▶ **TASK ITEM**: Could you copy each line of the entries that contains "severely"?

---------- TASK DATA

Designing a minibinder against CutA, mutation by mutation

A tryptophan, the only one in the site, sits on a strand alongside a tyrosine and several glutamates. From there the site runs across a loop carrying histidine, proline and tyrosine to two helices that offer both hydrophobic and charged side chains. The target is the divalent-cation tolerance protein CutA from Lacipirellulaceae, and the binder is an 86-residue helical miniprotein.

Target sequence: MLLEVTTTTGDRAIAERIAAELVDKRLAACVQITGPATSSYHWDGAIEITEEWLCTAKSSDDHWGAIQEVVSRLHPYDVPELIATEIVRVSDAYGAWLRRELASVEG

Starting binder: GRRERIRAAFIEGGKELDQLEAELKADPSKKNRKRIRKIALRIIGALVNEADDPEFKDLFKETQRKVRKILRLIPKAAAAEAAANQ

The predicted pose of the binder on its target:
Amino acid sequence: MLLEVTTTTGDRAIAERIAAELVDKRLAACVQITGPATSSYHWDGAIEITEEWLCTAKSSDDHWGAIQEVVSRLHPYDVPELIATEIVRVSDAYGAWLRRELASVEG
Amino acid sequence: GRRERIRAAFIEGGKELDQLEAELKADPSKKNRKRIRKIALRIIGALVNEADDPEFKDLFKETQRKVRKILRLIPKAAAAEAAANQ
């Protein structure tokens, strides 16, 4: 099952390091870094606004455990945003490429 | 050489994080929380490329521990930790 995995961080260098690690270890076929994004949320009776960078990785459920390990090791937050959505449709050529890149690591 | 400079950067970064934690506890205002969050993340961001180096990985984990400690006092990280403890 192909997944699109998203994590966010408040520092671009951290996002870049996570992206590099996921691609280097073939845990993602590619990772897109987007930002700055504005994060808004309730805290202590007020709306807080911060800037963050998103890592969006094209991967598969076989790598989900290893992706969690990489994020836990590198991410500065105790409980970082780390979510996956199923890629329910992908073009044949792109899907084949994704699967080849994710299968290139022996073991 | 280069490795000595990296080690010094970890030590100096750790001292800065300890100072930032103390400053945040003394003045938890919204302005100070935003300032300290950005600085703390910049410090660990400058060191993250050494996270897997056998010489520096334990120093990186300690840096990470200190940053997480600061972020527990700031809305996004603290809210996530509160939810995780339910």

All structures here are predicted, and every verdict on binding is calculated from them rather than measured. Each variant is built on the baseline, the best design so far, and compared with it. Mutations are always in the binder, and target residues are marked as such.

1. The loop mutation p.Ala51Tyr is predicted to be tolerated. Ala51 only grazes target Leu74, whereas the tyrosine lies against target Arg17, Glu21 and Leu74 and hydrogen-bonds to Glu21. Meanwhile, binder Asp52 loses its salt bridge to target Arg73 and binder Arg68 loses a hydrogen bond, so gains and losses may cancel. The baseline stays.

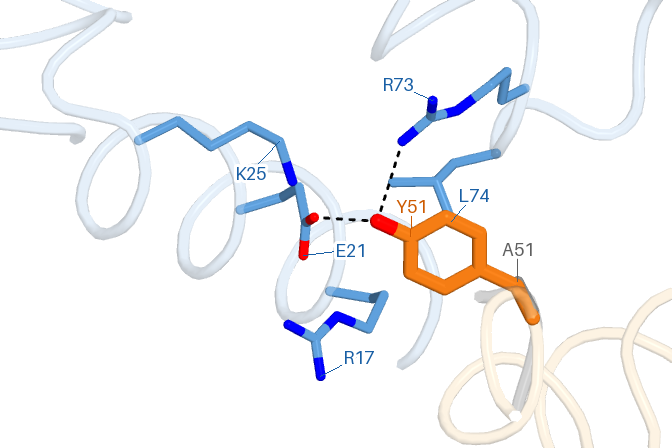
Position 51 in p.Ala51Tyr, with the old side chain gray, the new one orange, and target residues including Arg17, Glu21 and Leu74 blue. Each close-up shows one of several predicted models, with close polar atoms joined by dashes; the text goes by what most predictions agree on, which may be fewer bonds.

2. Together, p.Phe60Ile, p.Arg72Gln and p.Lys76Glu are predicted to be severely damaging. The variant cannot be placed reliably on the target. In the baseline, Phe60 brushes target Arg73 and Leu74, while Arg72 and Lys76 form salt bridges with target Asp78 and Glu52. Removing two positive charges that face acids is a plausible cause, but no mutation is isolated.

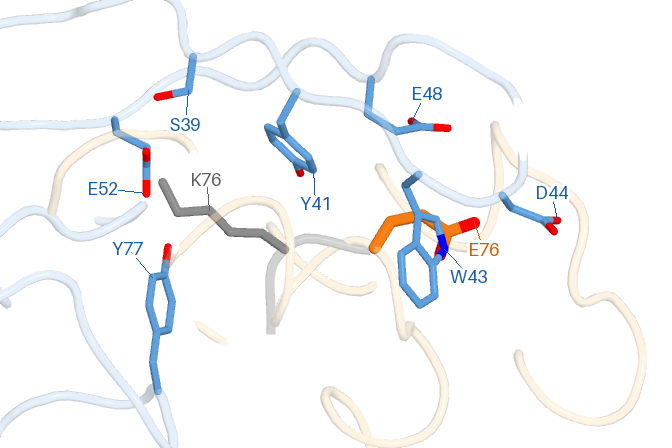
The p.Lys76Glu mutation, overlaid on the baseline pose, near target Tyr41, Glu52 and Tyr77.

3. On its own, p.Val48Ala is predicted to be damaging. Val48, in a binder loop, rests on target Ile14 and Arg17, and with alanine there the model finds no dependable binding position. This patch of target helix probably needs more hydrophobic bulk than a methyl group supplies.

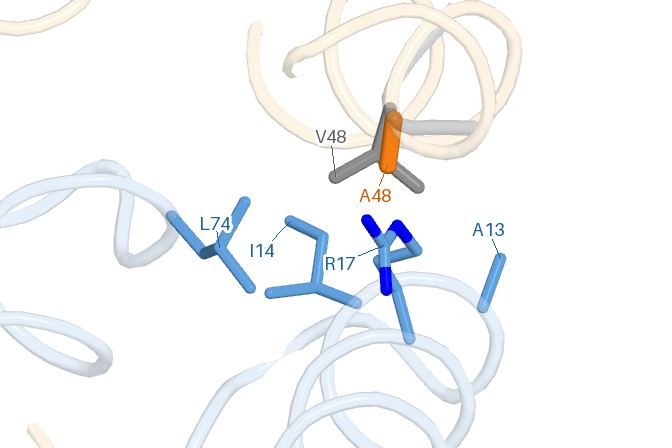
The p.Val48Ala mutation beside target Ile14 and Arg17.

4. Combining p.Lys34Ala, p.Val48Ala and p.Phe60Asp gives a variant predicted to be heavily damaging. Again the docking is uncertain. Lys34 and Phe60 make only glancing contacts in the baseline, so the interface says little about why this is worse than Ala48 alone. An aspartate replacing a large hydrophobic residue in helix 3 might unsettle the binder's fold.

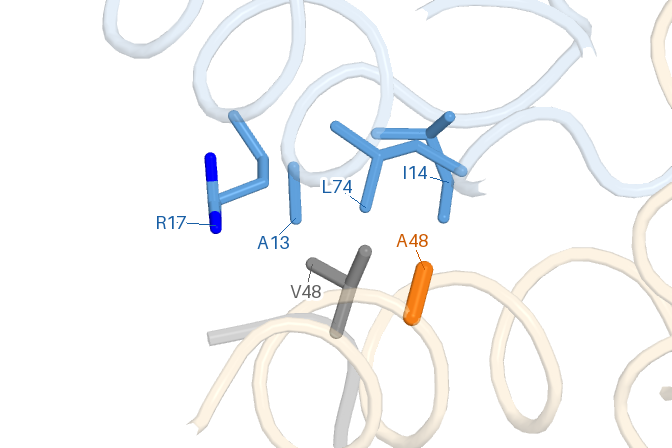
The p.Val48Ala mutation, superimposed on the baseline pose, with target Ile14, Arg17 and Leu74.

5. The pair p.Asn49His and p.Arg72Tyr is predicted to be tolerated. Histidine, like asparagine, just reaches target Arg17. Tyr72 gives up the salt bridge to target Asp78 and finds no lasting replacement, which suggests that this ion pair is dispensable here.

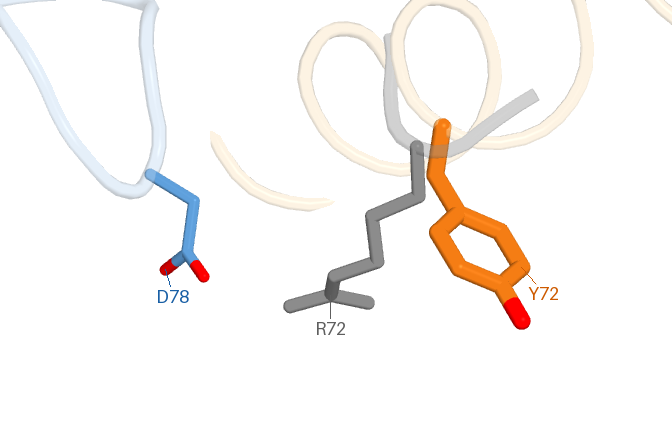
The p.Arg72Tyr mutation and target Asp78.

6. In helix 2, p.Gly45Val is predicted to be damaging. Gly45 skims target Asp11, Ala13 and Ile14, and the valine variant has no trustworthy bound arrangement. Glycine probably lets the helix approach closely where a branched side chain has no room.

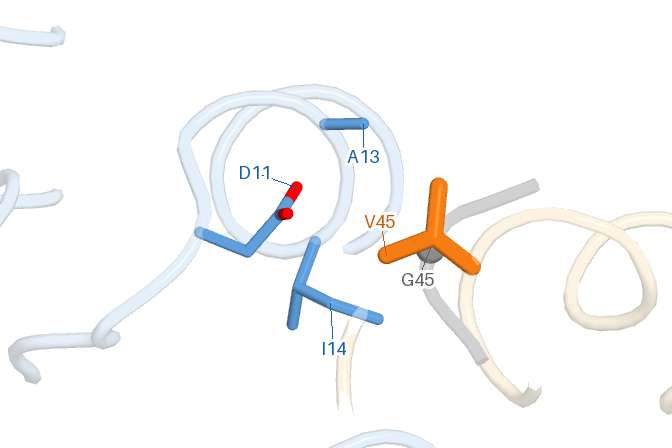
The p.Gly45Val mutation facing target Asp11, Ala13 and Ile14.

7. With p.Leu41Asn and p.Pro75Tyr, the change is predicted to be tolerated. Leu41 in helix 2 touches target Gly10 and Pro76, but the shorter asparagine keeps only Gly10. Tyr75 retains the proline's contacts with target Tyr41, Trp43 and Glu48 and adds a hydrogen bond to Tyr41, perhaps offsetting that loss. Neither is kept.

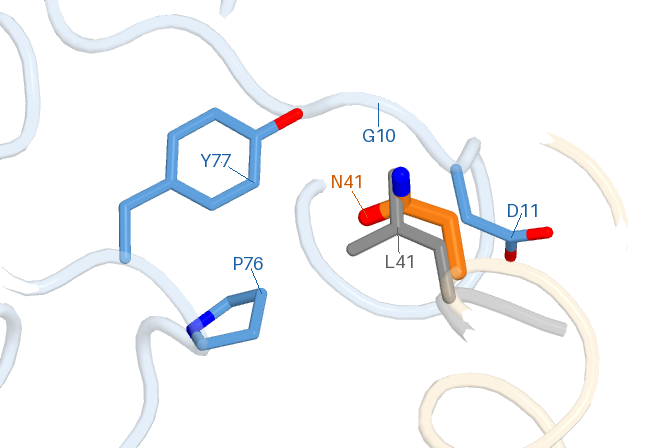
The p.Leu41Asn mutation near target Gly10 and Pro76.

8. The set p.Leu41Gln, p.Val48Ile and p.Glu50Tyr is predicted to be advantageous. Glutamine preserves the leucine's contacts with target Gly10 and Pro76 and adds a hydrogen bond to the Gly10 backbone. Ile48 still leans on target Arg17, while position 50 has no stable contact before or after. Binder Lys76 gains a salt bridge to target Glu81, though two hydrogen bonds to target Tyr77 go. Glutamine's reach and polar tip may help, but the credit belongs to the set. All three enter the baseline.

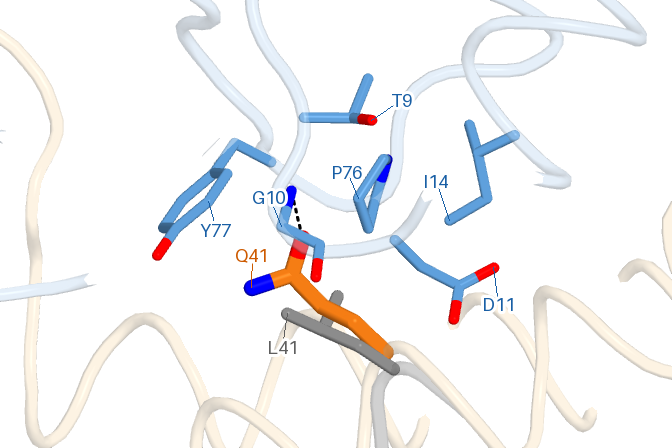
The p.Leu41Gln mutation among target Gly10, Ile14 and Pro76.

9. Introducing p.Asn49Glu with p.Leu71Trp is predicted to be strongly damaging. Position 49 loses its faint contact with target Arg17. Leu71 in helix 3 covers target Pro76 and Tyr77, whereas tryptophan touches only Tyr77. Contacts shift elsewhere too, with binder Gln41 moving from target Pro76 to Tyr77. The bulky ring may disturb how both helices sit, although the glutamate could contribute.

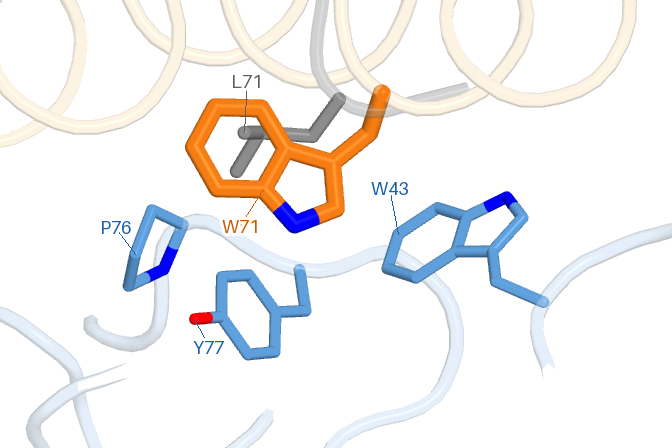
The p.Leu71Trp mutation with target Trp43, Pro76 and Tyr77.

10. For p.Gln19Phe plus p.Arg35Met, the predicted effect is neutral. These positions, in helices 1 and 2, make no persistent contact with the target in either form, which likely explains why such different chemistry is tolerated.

--------------------
---------- TASK DATA

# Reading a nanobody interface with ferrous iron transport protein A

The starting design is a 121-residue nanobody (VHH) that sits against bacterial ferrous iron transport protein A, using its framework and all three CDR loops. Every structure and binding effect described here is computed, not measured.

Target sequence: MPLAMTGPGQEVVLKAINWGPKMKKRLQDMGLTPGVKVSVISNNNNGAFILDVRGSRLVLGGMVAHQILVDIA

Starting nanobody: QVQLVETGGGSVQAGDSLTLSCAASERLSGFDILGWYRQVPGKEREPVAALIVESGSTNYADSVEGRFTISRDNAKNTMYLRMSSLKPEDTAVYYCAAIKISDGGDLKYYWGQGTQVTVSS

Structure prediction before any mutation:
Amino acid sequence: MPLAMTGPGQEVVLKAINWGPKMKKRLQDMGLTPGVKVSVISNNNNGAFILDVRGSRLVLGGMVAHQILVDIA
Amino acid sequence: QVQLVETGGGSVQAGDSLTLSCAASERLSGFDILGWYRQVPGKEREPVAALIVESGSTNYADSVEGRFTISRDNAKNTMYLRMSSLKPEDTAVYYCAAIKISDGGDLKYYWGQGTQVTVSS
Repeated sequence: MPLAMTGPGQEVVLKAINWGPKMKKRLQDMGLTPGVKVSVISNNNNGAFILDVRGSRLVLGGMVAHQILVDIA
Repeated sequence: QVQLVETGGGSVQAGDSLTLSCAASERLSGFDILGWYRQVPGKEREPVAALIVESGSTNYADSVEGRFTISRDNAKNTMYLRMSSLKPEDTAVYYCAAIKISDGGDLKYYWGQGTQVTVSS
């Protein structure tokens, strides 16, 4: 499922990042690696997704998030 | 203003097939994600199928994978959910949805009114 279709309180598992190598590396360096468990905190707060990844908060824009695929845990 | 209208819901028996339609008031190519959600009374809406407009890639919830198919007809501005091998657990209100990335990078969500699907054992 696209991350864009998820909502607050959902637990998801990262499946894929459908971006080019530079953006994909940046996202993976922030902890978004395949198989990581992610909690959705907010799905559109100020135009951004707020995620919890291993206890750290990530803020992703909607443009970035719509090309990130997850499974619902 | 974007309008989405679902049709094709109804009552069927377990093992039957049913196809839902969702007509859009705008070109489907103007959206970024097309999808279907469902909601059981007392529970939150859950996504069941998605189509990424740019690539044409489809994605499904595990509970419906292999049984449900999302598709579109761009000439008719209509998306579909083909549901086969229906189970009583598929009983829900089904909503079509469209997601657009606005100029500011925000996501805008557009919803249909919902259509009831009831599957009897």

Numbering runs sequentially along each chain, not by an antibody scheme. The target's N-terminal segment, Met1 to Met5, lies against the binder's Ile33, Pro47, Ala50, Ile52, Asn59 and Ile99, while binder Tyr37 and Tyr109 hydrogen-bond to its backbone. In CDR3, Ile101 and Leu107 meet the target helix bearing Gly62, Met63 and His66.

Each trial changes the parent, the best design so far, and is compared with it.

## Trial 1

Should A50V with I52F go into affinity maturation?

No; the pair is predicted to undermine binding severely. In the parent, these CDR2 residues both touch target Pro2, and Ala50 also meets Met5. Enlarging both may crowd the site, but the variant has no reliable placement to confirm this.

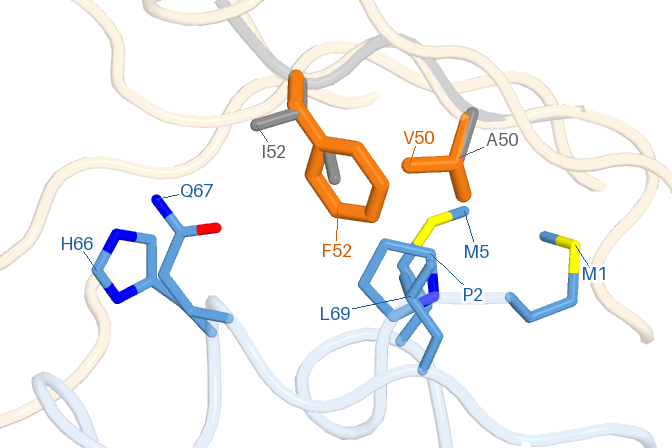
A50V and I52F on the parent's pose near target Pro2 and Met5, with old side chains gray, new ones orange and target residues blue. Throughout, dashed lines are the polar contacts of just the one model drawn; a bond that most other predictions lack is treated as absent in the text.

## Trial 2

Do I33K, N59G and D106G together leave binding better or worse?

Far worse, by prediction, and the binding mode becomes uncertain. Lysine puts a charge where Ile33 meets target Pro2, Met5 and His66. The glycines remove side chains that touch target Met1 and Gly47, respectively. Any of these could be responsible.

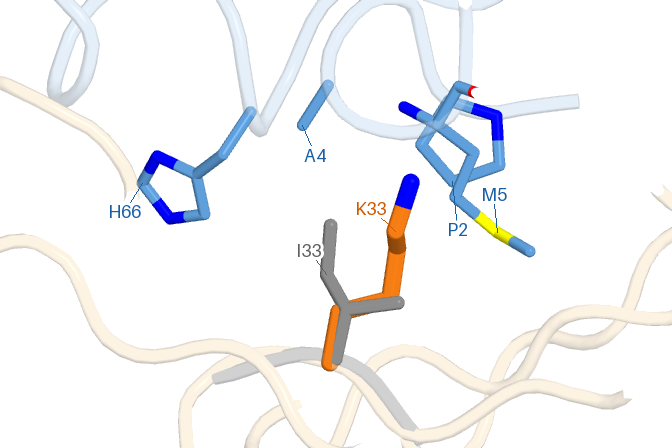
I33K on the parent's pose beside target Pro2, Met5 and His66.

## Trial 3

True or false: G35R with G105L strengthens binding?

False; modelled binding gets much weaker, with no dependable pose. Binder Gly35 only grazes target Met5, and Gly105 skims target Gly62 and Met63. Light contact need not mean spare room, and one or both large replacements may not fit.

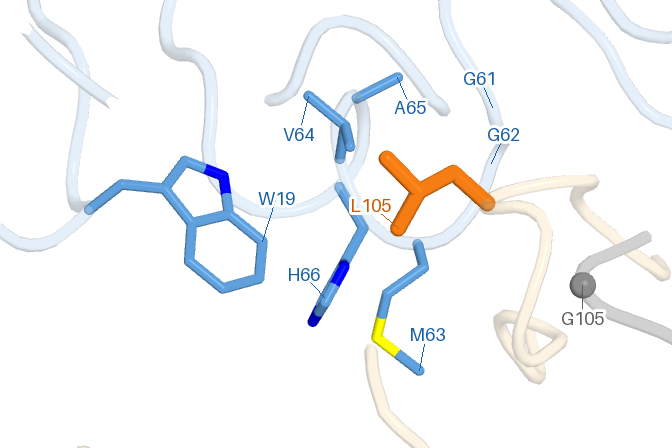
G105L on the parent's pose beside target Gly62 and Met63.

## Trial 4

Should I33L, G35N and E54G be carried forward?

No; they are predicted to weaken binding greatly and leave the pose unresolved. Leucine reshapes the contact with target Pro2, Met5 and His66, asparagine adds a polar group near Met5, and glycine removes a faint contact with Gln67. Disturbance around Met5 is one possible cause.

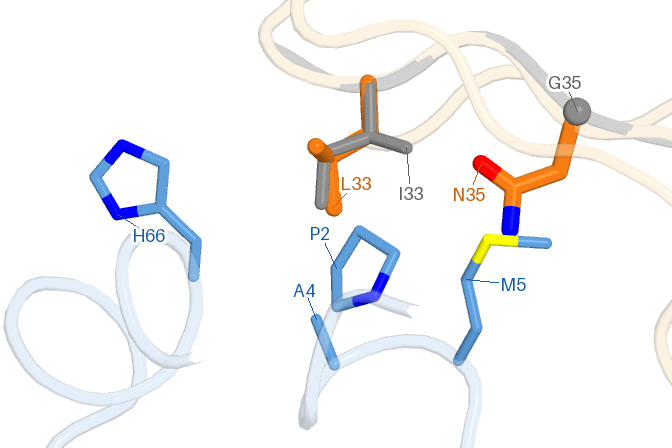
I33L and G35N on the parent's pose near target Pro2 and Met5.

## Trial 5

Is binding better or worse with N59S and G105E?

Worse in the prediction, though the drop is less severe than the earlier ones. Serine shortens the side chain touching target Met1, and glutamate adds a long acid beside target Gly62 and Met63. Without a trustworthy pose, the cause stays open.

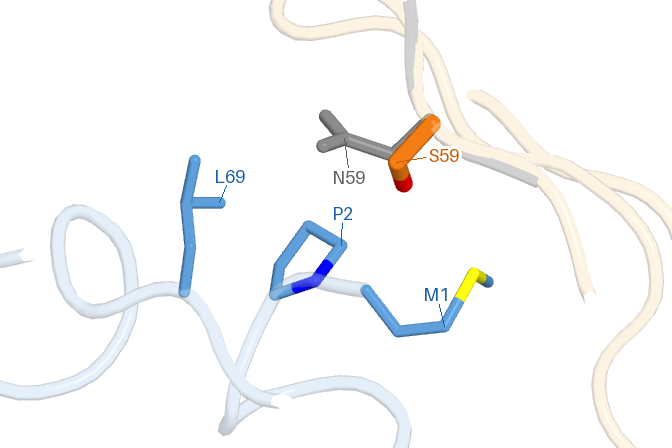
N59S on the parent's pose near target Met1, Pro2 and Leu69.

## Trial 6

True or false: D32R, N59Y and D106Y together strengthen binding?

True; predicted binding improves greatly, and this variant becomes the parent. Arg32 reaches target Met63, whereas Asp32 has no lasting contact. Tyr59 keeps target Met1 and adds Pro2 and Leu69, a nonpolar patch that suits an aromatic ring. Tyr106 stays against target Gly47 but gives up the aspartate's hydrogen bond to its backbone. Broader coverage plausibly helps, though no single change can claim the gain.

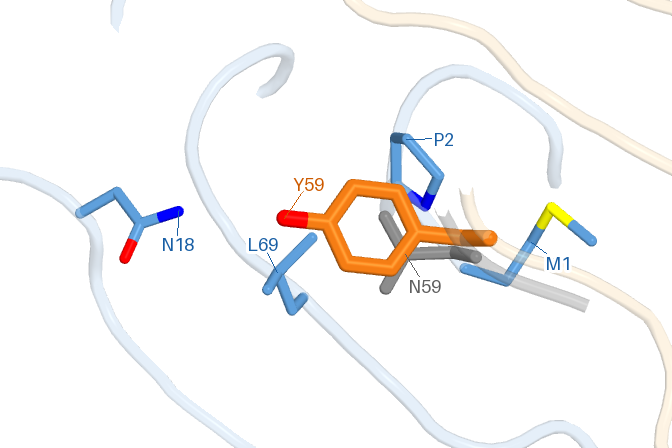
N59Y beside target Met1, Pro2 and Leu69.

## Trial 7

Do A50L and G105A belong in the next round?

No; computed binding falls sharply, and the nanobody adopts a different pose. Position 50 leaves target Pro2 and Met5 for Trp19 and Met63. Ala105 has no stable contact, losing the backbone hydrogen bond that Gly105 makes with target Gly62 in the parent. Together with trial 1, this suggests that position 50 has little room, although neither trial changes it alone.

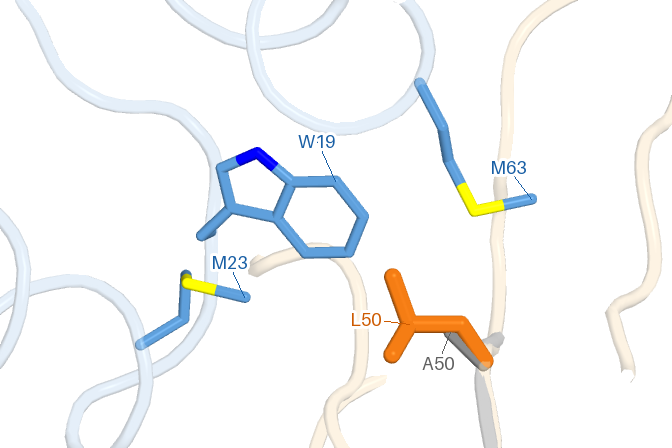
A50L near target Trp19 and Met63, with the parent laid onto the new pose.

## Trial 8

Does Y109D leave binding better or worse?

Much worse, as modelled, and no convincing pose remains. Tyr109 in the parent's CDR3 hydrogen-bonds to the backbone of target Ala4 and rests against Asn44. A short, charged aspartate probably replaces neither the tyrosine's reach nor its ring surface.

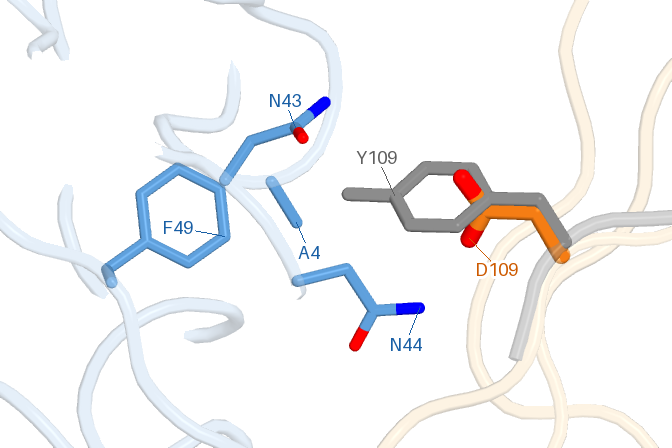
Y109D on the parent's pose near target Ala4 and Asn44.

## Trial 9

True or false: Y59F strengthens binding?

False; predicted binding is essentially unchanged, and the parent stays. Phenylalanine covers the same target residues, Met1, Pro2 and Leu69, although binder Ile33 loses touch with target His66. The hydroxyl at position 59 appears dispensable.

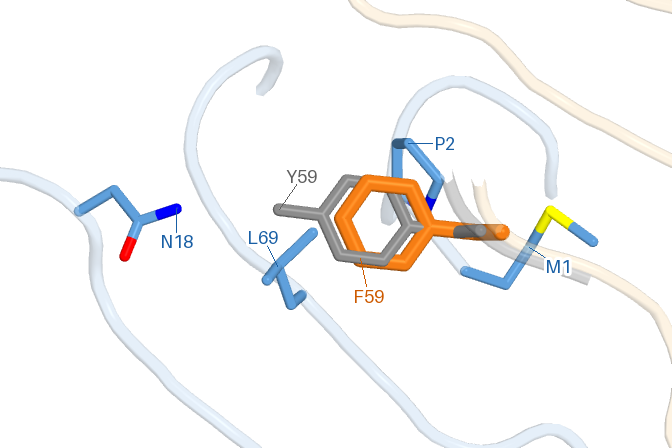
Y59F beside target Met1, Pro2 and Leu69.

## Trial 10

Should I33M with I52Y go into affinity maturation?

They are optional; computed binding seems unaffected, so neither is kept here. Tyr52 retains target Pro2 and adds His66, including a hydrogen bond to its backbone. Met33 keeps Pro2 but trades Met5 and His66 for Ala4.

--------------------

▶ **ANSWER SPACE**:
2. Together, p.Phe60Ile, p.Arg72Gln and p.Lys76Glu are predicted to be severely damaging. The variant cannot be placed reliably on the target. In the baseline, Phe60 brushes target Arg73 and Leu74, while Arg72 and Lys76 form salt bridges with target Asp78 and Glu52. Removing two positive charges that face acids is a plausible cause, but no mutation is isolated.
No; the pair is predicted to undermine binding severely. In the parent, these CDR2 residues both touch target Pro2, and Ala50 also meets Met5. Enlarging both may crowd the site, but the variant has no reliable placement to confirm this.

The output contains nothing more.